Work to be completed -
Restate word for word the lines of the records below, starting at the line that contains "# Meeting a greasy groove with charged edges" and ending at the line that contains "## The surface and the binder", with both of those lines included and nothing else.
Input data START
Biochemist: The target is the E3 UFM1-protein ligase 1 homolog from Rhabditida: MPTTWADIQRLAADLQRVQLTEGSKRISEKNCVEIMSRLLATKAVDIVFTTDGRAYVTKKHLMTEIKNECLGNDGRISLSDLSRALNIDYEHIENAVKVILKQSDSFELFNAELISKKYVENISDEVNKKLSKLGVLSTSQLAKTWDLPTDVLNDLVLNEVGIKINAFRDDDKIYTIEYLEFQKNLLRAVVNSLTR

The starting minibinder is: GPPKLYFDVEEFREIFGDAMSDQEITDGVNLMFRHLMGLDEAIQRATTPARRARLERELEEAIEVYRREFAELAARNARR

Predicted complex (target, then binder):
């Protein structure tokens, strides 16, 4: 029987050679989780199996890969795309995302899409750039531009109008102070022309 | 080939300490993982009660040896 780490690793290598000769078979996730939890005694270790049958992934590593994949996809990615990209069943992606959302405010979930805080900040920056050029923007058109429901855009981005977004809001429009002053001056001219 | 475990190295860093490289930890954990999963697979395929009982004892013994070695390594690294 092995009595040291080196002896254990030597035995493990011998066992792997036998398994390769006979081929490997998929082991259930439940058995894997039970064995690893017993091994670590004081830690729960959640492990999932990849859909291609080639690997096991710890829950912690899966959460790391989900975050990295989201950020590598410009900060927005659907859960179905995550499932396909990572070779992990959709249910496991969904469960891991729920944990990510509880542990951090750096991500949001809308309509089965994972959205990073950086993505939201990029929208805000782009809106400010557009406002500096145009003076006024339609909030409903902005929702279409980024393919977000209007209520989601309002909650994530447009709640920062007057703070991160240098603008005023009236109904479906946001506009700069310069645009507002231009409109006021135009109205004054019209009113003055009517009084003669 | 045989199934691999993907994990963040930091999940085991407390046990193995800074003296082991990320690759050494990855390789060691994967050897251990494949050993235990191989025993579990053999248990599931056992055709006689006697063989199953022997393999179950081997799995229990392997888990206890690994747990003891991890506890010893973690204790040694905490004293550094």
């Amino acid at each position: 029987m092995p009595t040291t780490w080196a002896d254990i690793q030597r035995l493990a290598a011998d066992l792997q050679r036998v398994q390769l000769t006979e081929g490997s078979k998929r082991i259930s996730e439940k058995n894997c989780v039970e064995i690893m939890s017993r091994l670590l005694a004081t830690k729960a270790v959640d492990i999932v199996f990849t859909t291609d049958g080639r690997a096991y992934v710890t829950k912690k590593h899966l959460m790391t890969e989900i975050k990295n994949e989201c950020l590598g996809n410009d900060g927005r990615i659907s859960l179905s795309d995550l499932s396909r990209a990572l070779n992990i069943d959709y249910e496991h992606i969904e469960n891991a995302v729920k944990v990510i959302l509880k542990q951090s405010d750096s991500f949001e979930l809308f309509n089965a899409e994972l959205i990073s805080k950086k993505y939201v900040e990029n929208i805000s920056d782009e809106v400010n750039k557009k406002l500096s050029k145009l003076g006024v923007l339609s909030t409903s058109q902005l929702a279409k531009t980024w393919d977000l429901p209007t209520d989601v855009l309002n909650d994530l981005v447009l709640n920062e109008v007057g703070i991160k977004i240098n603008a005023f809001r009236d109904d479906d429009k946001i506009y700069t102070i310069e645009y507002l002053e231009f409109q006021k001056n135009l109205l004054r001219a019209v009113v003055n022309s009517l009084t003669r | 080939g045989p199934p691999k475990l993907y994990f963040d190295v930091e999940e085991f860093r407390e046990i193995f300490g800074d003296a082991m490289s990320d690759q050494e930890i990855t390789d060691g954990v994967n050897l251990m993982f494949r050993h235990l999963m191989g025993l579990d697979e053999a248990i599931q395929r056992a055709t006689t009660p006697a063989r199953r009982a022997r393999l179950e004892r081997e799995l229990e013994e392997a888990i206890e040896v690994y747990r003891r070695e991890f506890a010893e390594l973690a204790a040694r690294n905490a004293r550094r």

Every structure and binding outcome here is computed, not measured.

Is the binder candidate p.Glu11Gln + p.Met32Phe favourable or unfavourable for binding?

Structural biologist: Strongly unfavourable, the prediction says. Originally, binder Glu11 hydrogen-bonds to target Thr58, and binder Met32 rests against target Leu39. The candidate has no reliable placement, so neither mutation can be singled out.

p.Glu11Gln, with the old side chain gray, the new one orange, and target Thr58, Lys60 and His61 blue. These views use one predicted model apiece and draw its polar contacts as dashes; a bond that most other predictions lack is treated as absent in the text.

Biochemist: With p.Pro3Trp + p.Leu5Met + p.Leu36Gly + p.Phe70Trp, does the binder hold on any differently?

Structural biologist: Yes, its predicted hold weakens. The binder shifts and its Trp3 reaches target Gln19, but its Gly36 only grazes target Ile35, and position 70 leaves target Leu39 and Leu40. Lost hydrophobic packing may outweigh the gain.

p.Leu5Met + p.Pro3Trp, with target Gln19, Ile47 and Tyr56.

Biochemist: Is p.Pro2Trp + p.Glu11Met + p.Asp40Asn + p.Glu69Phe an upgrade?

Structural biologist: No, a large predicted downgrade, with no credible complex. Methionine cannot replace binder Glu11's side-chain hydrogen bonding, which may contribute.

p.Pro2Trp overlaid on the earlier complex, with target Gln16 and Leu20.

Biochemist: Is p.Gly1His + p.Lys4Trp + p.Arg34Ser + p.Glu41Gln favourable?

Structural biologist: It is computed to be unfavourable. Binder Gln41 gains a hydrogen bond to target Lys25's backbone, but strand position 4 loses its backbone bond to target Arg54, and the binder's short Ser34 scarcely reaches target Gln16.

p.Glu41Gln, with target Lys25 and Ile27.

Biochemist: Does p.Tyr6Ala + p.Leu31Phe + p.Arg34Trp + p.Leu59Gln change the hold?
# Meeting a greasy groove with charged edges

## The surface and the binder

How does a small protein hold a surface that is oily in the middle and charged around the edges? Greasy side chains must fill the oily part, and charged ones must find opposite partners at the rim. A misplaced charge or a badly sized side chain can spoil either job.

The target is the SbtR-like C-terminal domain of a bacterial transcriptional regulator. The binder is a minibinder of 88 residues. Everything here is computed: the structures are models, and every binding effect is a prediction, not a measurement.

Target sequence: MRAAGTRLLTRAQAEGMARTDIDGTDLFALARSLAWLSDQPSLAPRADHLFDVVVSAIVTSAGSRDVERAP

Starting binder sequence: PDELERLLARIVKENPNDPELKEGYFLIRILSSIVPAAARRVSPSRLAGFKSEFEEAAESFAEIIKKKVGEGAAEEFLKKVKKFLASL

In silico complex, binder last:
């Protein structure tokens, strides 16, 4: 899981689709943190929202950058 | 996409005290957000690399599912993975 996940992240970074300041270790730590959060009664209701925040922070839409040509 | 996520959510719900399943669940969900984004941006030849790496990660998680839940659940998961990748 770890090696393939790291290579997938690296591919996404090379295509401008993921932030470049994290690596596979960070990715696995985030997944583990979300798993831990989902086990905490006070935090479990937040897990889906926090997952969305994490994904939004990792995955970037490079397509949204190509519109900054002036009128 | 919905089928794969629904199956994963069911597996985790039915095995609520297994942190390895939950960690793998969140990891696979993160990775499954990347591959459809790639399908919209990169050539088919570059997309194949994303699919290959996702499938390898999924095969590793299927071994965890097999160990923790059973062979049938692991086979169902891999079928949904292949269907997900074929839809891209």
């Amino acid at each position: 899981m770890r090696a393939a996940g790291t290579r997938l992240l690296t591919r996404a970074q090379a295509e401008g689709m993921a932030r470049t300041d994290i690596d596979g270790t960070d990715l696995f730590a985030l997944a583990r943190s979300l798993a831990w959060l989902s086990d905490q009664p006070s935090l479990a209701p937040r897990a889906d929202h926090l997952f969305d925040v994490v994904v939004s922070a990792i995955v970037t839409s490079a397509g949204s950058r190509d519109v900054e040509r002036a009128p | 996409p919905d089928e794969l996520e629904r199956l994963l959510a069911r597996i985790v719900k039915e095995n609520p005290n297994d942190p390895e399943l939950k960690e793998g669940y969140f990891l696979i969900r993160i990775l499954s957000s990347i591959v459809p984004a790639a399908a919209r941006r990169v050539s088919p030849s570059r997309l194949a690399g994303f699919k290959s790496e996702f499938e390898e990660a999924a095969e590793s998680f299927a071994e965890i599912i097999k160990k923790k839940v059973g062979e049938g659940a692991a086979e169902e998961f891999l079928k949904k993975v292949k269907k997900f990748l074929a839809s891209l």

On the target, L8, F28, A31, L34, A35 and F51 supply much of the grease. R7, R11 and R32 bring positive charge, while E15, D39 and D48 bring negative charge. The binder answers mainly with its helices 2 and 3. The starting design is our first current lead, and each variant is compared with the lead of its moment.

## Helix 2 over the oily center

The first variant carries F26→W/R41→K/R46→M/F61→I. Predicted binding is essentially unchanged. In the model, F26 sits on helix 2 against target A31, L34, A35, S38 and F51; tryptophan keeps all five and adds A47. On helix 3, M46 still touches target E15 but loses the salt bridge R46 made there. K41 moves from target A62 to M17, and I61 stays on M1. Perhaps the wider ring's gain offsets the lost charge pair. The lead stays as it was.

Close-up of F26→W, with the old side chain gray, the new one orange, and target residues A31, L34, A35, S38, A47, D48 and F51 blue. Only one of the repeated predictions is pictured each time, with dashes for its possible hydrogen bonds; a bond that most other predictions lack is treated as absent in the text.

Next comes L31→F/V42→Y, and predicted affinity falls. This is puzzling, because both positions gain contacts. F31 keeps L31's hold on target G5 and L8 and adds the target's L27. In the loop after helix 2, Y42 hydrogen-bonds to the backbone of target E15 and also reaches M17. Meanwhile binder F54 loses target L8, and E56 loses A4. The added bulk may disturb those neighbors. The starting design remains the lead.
Input data END
Exercise solution -
# Meeting a greasy groove with charged edges

## The surface and the binder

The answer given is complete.